Late in 2007, Congressman Klein authored a bill that the US House approved which “provides a national solution to the growing crisis in the availability and affordability of homeowners insurance,” Klein told the Boca Raton News. The strategy is “opt in” rather than force funding to deal with the aftermath of nature’s catastrophic events, Klein said

Klein said the entire approach to dealing with insurance for catastrophic events is changed with this new bill.  Previous approaches all included various forms of “everyone pays,” Klein said, through a portion of all insurance premiums being set aside to finance a national catastrophic insurance fund. 

That approach has always failed, Klein said, because legislators from “Iowa and elsewhere” never saw the fairness of voters in those states paying for essentially subsidizing the lifestyles of those living in catastrophe prone states such as Florida, Texas and California.

“Opt In”

The new bill changes all of that, Klein said, by creating an “opt in” system – and here is how it works. 

The bill provides a way for state-sponsored insurance funds to voluntarily bundle catastrophe risk with one another, “and then transfer that risk to the private markets through the use of catastrophe bonds and reinsurance contracts,” said Klein. 
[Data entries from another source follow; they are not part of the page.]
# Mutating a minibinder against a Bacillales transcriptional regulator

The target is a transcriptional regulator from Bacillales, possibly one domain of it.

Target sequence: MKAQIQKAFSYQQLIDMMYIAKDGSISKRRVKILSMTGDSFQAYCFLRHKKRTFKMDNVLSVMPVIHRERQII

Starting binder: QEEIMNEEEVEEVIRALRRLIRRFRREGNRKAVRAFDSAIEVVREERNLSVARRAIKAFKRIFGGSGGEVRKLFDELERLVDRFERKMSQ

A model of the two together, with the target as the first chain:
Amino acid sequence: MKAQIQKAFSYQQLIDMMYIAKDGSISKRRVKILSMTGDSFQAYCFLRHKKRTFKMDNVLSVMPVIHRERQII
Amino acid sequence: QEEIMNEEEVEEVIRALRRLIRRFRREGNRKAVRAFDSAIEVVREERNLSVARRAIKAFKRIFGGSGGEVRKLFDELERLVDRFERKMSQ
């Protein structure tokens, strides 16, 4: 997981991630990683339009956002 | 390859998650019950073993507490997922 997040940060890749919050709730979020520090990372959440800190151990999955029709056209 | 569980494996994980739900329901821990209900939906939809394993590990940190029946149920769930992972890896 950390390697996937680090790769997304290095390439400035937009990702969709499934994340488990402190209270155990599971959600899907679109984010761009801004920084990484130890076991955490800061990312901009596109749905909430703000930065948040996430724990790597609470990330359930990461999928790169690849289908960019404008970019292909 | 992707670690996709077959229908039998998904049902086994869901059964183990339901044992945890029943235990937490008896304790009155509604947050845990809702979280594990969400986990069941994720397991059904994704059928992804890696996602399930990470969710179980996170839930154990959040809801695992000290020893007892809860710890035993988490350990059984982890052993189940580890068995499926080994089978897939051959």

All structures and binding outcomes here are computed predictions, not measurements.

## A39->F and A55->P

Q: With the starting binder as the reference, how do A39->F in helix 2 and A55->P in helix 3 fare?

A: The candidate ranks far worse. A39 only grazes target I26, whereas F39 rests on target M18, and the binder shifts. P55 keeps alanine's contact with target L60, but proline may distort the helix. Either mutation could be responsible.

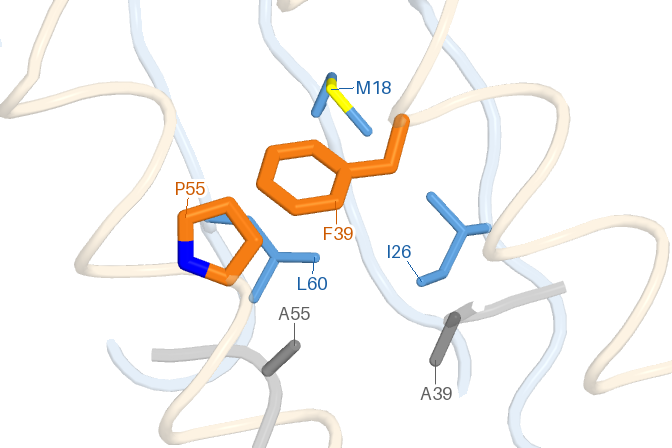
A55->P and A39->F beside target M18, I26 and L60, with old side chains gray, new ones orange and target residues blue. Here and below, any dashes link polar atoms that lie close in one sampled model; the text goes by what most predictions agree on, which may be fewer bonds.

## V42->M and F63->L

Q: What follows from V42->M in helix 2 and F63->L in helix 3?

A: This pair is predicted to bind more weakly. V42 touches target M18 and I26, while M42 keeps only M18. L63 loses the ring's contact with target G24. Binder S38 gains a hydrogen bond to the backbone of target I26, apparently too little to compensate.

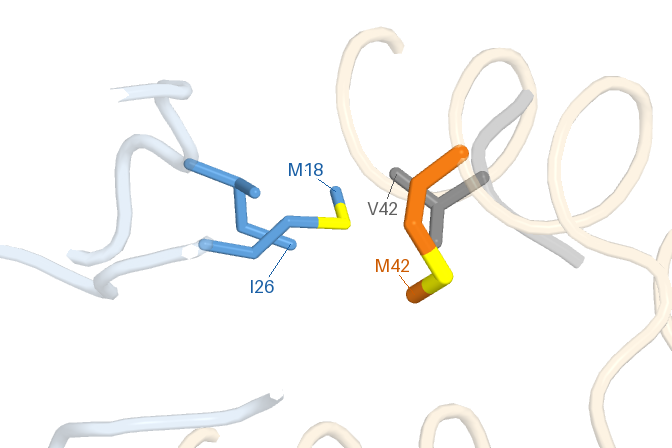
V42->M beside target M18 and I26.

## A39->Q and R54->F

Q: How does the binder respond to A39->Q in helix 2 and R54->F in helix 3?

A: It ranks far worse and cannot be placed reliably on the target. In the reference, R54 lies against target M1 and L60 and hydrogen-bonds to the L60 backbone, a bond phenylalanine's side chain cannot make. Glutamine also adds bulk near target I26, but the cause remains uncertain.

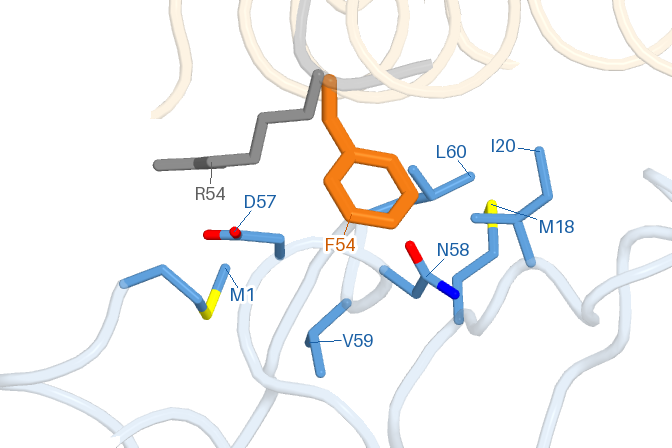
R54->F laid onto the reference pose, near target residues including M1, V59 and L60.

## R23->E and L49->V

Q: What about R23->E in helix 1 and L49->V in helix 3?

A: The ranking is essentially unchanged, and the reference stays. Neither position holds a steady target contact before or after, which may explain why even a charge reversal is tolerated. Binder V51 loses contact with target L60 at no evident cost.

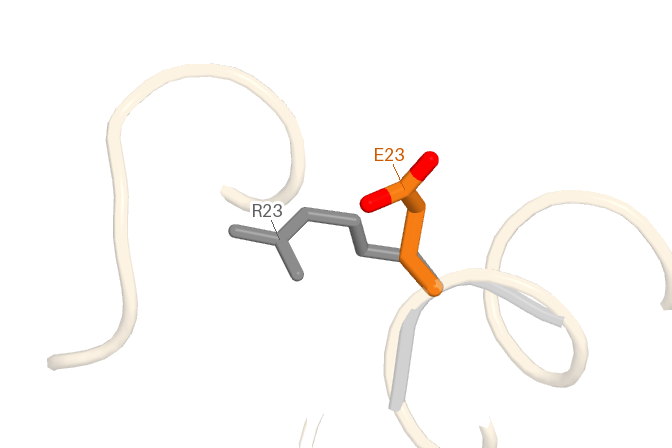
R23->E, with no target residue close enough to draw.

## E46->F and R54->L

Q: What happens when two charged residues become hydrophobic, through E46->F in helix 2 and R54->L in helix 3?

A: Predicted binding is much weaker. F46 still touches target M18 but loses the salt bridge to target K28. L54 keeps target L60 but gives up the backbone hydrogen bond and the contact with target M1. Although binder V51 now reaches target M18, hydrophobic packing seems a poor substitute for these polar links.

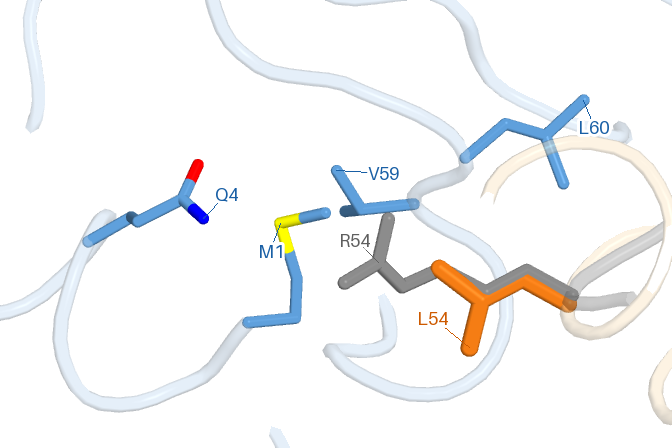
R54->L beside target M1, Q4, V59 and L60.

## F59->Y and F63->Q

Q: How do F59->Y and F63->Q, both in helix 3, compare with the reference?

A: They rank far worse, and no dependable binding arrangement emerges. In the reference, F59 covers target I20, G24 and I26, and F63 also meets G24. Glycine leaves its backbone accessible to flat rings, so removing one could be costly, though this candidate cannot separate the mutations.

“By utilizing new strategies and an innovative capital market approach, the bill allows investors to assume some of the risk currently held by the states, in return for an interest payment,” Klein said, adding: 

“The bill also provides for loans that could be extended to any state that faces a significant financial shortfall following a natural catastrophe.  These common-sense provisions will ensure that states are able to provide for their citizens in the wake of a devastating event.”      

The bill is now in the Senate Banking, Housing and Urban Affairs committee.